Is it still an official teaching? I have no idea, because trying to figure out what is or isn’t an “official” teaching is terribly difficult. There is no book or manual a person can look in to know what the “official” teaching is about anything – even having the President of the Church specifically say something doesn’t necessarily guarantee that it’s an “official” teaching. And since the teachings in the church are continually evolving (which is a good thing), I’m not sure we can ever really make any definitive statements about what is or isn’t an “official” church teaching (past or present).
In fact, relating to this specific topic, several Mormon scholars have reported that David O. McKay, Mormonisms President from 1951-1970, said that “There is not now, and there never has been a doctrine in this church that the negroes are under a divine curse.” So there’s that.
My understanding is that Mormon scholars are currently busy trying to draw distinctions between the curse of Cain, and the mark of Cain, and of course we’re all slowly moving towards redefining both of those terms in a more symbolic sense.
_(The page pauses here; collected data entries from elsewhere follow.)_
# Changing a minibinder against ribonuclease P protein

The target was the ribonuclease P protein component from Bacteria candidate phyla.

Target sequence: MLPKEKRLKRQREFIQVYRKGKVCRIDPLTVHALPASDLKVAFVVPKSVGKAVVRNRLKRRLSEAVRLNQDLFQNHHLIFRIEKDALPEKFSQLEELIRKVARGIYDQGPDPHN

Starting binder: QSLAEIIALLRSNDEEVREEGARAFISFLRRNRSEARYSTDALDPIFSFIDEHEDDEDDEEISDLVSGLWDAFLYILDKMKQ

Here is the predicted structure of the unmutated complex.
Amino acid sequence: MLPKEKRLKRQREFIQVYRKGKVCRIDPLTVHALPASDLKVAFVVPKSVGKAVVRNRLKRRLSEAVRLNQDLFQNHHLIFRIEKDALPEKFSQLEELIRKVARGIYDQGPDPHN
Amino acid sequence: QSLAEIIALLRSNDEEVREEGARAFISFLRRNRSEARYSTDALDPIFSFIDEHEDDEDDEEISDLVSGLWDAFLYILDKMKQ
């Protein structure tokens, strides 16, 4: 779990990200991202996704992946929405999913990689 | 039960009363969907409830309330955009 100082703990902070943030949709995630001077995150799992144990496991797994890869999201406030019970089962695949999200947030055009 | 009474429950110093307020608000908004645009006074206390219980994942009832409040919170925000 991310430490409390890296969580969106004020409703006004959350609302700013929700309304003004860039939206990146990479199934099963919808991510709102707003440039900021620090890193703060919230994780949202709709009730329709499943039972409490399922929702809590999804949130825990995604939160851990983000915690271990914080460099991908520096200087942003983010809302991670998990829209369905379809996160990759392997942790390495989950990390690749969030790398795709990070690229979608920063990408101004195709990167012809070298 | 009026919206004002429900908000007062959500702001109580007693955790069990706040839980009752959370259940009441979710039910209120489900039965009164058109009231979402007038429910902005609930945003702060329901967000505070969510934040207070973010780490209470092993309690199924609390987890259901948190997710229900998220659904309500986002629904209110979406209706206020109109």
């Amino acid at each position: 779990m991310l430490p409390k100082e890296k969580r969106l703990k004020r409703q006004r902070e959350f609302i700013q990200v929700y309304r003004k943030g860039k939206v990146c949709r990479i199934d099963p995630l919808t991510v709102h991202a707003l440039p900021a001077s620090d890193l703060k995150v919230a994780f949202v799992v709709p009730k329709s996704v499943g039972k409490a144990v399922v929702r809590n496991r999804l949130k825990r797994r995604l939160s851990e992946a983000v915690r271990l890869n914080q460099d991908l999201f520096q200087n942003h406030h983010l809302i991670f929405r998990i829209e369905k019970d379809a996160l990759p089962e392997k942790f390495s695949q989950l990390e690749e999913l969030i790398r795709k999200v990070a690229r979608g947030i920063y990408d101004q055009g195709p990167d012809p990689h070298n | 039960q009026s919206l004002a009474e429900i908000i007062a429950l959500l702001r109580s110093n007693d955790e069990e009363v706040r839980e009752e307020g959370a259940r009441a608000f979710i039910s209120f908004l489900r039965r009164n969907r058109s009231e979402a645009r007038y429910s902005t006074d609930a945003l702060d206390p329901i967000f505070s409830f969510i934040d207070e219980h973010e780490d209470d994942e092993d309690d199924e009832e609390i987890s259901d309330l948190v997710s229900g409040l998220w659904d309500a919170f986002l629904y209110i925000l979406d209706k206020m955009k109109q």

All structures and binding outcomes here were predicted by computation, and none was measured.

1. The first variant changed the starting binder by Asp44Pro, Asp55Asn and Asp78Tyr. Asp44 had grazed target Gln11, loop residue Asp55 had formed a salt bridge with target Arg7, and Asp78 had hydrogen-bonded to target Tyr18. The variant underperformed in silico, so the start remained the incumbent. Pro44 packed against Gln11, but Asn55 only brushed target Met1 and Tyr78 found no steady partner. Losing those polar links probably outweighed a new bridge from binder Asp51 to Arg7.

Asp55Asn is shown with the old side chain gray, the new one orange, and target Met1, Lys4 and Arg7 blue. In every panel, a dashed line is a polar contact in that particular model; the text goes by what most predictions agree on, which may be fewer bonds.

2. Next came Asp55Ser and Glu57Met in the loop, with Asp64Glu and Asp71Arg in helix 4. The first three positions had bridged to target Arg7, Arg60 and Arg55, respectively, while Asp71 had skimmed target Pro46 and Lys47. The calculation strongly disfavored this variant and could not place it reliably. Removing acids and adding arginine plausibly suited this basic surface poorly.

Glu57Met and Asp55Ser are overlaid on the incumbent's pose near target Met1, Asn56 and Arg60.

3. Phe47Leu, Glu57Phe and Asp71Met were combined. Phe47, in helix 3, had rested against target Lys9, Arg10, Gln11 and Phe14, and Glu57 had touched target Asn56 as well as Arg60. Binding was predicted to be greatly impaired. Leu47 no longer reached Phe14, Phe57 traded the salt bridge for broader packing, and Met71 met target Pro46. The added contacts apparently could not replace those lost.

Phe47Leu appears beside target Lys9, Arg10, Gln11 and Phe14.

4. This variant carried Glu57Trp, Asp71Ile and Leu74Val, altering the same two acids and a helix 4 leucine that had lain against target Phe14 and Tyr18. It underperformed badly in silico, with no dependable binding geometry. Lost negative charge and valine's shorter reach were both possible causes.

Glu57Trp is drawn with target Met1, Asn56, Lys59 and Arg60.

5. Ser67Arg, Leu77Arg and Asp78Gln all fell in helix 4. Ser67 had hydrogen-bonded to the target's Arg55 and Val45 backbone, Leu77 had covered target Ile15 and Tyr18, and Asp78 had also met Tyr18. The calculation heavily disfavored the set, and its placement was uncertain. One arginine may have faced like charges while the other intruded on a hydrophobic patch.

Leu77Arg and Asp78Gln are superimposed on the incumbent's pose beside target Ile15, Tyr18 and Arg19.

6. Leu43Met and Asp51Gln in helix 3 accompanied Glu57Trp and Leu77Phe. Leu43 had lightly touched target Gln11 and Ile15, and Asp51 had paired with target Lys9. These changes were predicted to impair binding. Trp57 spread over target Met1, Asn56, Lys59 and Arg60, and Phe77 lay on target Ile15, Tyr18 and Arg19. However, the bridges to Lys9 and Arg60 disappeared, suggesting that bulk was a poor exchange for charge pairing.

But this is all largely semantics and apologetics (while still being both important and interesting).
But you’re right, everything you’ve mentioned is clearly within the bundle of ideas that at some point have been associated with (and embraced by) Mormonism, and there has never been an official repudiation of those teachings. But the church rarely officially repudiates anything, so I’m not sure that’s the event we should be waiting for so that we no longer call something “official”.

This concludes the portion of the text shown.